Nous étions 15 cyclos, ne manquaient que Solange, Eliane et J-Pierre, J-Yves et Joel. Nous avons parcouru 59km avec un denivelé de 730m. Température 17°C.

JFR


samedi 12 avril 2014

Et la randonnée de Trie !!!

Une belle après-midi s'annonce, encore un peu fraîche, et un joli groupe de 15 cyclos se presse sur la place. Deux absences notoires, Eliane et J-Pierre. Deux présences bienvenues, Anne et J-René. Notons également le retour de Daniel, et la 1ere de J-Christophe, en phase d'apprentissage.
Pascal propose son circuit de Villembits, ça convient parfaitement à ceux qui manquent un peu de kilomètres. Les autres rallongeront, ce ne sont pas les possibilités qui manquent dans ce secteur.

Direction plein sud, vers Trie. Le groupe s'étire paresseusement, puis se regroupe sur les hauteurs de Cestias, avant de plonger vers la capitale du cochon.
A Trie, on ne voit rien de particulier. Après une pause bavardage qui s'éternise, Pascal donne le signal du départ vers son objectif, la pointe sud de son circuit à la tournée de Sere-Rustaing, près du lac éponyme.

Le groupe se scinde en deux à partir de là : les plus motivés poursuivent vers le poteau de Burg, en rallongeant vers la tournée de Castera-Lanusse. Au poteau, nous rencontrons la "Roue Libre" de Bernac-Debat. On discute de leur célèbre randonnée de la Traversée des Baronnies. Ils nous informent qu'il sont sur la randonnée de Trie ! Là, on tombe sur le cul : personne n'était au courant, et même à Trie, on n'a rien vu en passant. Dommage. On ne la manque jamais habituellement. L'information a parfois du mal à passer.

Le retour est classique, rapide, au moins jusqu'à Villembits.

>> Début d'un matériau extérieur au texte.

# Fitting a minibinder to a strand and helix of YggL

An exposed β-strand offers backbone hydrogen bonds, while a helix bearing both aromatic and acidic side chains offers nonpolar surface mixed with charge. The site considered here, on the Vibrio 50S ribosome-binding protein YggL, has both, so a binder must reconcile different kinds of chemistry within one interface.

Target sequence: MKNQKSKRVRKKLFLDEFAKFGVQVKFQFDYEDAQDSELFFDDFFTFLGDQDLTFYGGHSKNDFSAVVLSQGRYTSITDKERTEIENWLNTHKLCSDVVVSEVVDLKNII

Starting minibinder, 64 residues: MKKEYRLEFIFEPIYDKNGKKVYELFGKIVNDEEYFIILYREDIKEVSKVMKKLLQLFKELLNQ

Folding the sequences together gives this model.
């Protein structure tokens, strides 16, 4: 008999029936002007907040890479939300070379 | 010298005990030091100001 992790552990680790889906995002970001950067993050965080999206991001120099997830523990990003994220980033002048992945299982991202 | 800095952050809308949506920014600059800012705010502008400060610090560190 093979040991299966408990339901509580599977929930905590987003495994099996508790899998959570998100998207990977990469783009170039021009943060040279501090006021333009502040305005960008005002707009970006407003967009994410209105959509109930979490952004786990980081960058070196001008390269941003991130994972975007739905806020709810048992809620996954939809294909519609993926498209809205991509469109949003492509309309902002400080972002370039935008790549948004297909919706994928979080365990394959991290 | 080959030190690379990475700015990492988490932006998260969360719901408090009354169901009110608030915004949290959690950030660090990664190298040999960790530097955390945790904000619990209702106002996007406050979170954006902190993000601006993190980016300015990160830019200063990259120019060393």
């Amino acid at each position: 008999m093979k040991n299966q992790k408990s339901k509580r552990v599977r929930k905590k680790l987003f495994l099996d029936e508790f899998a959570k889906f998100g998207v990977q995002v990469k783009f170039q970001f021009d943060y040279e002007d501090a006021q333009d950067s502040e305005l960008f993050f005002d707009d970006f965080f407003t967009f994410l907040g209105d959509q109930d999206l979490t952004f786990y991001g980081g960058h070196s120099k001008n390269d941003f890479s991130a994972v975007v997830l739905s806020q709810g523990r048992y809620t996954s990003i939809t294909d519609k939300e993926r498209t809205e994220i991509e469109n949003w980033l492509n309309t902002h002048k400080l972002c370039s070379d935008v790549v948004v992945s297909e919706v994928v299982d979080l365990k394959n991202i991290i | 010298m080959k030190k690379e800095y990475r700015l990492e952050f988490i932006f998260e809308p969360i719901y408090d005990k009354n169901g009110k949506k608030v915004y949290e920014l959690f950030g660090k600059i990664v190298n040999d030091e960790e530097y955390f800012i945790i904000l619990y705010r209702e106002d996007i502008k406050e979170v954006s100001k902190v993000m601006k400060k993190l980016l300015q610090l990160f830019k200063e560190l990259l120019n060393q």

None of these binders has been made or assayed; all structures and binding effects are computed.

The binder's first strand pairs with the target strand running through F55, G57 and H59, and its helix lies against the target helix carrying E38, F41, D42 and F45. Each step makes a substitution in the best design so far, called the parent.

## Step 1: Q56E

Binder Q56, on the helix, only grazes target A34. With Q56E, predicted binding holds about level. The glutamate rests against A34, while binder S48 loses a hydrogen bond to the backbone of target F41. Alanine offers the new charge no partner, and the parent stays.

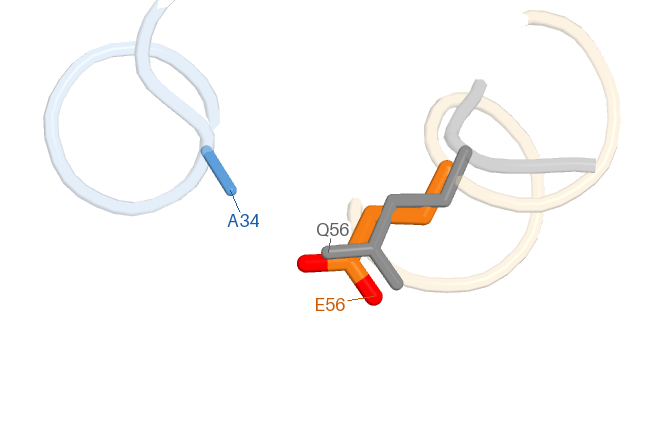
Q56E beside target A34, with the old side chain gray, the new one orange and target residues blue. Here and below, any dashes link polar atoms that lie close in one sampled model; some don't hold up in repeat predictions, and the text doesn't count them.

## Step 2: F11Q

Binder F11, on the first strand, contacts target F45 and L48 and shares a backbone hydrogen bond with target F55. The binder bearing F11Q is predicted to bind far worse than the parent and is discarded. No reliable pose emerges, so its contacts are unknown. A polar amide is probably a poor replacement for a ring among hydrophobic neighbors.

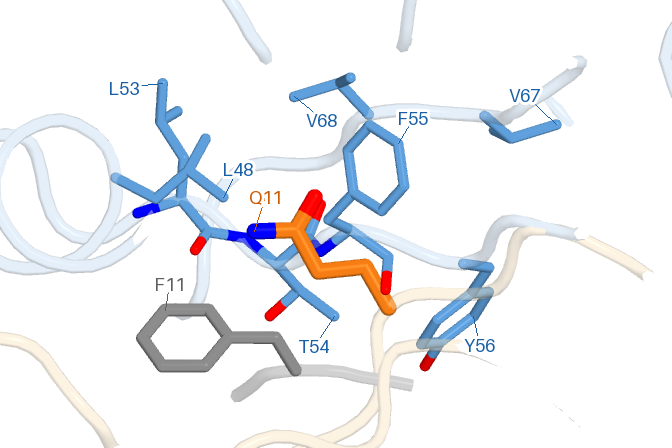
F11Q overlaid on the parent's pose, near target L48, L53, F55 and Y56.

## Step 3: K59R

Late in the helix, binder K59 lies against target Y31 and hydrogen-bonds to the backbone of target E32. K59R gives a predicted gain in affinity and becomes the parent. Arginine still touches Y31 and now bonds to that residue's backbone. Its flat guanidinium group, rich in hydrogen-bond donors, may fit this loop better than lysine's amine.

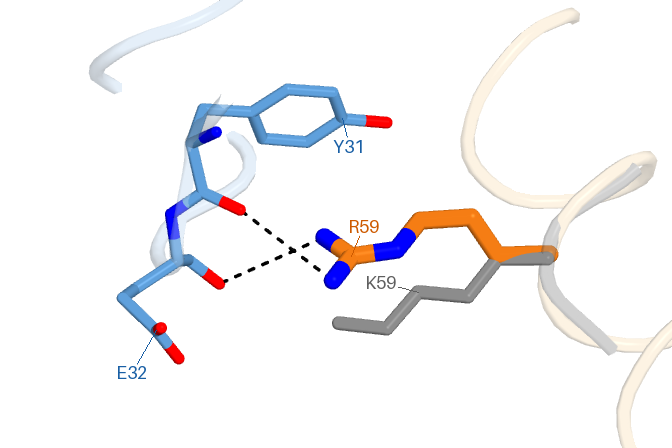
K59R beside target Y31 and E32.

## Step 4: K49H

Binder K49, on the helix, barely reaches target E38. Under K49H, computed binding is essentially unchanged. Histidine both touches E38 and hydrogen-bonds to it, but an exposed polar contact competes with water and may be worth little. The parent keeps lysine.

C'est ensuite une succession de petite bosses que J-René appelle des côtes et qui lui brisent temporairement les jambes. Solange en profite pour traîner un peu, son homme n'est pas là pour la booster, ça se sent...

J-René retrouve ses jambes sur la plaine de Castex et nous devance largement à l'arrivée à Miélan.